One of the trends in this ‘jobless’ recovery from the Great Recession is the noticeable skills gap that impacts many industries today. At Nesco Resource, we sometimes struggle to match available employees to the specific job requirements outlined by our clients. In the Cleveland market near our corporate HQ, this skills gap is clear and concerning to many in the manufacturing sector. No longer can we call the required skills simply as ‘blue-collar’ or ‘unskilled labor’ or expect that employers can carry the burden of training people up to perform tasks required.
Astro Manufacturing & Design is facing this challenge. This major supplier to the aerospace industry has a major challenge filling skilled labor positions and this profile of employee David Slamic from The Plain Dealer starkly illustrates the problem. Robert L. Smith writes:
Astro executives not only hired [Slamic], they asked if he could bring in 10 more young people like himself. Slamic, who makes more than $20 an hour as a machinist, said he could not bring even one.

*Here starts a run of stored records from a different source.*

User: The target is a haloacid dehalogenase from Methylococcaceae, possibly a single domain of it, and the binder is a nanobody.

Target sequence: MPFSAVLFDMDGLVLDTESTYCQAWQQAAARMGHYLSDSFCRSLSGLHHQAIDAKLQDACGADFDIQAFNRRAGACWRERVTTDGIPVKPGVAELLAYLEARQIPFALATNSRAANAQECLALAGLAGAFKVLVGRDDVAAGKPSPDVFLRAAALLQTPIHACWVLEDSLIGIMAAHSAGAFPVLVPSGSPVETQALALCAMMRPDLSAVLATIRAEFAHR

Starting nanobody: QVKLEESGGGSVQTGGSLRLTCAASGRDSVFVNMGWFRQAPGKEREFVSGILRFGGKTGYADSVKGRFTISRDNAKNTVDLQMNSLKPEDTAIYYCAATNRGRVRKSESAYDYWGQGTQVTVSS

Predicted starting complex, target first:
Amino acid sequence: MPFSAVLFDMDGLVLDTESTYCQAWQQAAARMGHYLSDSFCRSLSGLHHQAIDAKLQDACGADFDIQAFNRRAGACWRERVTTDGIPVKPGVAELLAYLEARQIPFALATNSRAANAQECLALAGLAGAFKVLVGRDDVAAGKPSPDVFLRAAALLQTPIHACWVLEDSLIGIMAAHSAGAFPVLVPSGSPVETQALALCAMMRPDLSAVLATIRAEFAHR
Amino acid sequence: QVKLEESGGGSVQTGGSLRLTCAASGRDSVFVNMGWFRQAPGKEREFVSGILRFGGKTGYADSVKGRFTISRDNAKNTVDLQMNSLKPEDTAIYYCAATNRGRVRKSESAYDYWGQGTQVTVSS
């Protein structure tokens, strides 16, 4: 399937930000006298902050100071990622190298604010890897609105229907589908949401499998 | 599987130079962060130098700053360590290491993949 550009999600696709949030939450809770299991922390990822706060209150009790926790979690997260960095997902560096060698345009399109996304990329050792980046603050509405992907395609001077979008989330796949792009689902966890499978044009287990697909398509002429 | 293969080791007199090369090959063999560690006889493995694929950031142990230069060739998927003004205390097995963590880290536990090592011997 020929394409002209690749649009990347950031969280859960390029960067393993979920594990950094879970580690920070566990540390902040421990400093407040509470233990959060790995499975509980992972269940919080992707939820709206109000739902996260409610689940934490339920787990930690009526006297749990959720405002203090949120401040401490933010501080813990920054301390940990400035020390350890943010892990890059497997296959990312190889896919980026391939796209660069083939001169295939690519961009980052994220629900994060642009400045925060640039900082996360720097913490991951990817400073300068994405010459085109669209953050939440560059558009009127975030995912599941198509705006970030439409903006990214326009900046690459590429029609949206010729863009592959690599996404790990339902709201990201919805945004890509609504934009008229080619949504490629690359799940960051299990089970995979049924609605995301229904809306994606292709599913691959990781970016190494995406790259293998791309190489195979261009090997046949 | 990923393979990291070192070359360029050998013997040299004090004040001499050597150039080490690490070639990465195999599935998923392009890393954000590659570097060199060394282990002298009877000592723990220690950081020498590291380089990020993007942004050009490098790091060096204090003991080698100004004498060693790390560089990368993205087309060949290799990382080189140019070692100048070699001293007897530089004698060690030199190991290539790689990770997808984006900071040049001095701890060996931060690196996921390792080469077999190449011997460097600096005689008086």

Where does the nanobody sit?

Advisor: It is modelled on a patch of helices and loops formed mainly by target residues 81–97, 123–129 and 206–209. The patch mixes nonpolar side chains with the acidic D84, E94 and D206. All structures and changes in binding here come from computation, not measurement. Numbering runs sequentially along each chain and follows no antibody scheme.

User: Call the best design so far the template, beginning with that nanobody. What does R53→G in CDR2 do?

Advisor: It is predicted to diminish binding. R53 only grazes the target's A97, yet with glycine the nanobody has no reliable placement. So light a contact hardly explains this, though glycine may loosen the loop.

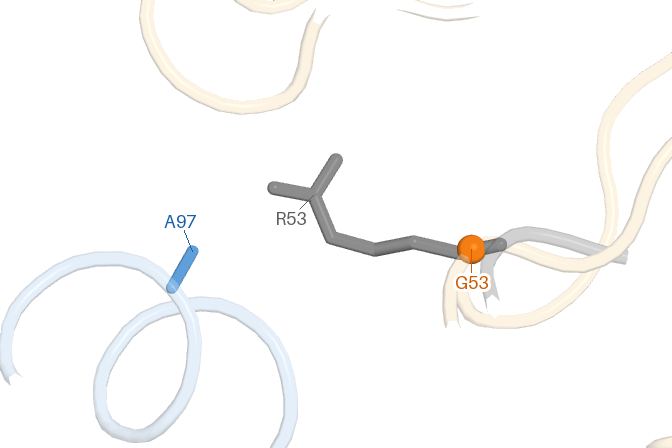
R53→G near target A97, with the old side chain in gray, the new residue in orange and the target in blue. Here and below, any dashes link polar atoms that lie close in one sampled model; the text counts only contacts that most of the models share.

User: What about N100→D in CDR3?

“My friends, they’ve got a false perception,” he said, as a $300,000 computer-driven lathe thrummed gently behind him. “They think it’s a dirty job, factory work. They don’t actually know what it’s like.”

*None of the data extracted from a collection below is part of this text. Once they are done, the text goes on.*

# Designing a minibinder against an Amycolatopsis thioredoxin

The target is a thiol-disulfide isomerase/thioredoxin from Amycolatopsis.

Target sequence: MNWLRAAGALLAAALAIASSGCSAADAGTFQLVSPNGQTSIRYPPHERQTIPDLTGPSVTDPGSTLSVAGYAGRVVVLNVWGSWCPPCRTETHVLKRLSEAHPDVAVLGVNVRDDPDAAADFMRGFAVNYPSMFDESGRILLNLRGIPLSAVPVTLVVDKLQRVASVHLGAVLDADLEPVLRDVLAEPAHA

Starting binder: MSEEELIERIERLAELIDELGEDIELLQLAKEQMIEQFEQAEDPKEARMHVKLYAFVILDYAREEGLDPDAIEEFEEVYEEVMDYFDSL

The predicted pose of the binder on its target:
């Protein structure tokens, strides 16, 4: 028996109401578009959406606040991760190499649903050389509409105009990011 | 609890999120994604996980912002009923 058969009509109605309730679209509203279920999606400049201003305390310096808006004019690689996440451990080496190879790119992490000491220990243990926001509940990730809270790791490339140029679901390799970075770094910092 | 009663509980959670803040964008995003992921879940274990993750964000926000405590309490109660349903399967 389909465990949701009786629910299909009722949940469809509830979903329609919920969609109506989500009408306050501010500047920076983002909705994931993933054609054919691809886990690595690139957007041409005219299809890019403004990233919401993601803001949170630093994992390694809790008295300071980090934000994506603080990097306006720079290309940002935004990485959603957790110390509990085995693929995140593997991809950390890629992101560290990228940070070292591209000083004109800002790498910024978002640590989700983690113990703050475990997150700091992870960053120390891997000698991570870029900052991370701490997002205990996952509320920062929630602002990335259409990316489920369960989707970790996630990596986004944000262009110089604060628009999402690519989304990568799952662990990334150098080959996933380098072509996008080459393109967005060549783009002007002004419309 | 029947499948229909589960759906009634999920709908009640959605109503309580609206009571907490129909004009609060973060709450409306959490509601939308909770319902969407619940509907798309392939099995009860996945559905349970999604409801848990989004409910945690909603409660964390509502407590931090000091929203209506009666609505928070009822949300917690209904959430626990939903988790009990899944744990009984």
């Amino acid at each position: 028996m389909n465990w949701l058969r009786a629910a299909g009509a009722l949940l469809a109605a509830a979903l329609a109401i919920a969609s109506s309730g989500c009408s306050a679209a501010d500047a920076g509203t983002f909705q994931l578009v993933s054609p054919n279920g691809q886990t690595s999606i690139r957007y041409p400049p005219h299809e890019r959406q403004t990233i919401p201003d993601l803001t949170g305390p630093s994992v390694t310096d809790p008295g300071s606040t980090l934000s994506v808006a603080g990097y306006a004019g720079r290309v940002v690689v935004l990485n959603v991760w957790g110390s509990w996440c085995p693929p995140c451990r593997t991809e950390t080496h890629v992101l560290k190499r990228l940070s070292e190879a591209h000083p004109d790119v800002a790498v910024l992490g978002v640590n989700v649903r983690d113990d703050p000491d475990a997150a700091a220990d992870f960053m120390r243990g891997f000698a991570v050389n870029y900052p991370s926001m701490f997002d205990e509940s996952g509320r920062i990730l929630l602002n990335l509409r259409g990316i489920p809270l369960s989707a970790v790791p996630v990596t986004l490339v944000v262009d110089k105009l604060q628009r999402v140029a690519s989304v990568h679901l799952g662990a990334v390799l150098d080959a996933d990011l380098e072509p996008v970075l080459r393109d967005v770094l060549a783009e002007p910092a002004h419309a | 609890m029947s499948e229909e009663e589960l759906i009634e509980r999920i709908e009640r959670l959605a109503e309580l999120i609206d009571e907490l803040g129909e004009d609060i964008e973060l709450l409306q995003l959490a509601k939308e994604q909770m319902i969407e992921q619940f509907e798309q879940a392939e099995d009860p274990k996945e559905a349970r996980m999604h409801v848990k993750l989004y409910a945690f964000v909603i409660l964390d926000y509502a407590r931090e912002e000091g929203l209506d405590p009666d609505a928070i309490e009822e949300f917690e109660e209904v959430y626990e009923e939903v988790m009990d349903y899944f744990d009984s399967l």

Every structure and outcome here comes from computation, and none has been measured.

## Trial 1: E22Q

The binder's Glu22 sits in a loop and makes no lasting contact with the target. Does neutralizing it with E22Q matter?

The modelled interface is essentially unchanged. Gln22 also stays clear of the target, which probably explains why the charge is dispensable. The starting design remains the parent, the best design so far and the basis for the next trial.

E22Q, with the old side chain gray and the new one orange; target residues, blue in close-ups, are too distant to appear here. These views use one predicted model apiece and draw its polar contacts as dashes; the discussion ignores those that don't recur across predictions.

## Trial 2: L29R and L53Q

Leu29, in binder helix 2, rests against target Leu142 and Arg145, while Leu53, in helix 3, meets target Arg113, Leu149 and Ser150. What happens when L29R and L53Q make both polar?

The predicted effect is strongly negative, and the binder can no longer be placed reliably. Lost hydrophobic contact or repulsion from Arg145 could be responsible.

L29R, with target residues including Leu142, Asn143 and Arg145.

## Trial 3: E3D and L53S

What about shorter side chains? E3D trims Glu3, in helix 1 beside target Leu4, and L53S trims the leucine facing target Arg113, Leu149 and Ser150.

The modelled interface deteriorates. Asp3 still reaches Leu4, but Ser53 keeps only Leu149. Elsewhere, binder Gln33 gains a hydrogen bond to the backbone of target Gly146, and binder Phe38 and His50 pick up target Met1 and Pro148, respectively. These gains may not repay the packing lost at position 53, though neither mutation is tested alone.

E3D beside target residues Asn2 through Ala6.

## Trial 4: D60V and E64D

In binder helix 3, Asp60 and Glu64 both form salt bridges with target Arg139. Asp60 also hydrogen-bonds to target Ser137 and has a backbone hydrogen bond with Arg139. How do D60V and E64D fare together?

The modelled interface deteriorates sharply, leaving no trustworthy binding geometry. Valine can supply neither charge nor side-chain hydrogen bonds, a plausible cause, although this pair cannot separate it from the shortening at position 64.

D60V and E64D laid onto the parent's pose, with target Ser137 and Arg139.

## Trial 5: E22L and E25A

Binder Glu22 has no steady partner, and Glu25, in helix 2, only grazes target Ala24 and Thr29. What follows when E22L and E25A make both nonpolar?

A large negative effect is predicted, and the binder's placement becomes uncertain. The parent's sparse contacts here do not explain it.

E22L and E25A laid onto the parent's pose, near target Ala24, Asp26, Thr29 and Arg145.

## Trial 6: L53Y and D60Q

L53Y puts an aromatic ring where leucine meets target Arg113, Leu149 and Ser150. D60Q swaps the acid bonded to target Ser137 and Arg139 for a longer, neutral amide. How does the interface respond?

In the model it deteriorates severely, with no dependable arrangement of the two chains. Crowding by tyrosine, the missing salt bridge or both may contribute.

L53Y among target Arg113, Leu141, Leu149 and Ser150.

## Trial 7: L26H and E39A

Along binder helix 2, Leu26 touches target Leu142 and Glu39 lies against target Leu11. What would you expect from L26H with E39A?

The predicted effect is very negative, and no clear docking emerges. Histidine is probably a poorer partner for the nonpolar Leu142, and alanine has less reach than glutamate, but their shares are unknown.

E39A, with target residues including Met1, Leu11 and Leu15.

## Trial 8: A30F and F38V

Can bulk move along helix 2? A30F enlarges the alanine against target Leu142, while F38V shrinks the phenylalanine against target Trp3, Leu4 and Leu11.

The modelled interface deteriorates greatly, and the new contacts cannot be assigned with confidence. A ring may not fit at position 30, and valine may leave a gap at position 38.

As noted in the following article, the Northeast Ohio area is combining efforts from the Business Attraction group Team NEO, local Community colleges and industry groups like the Alliance for Working Together to help close this gap and strengthen our workforce to meet the challenges of the coming decade. By starting early in the education process to be sure that basic skills are taught, and with specific courses in secondary education tuned to local industry needs, the challenge faced today will be overcome. It is heartening to see the combined efforts at many levels of the community and industry working hand-in-hand to bridge the gap and bring a solution to bear.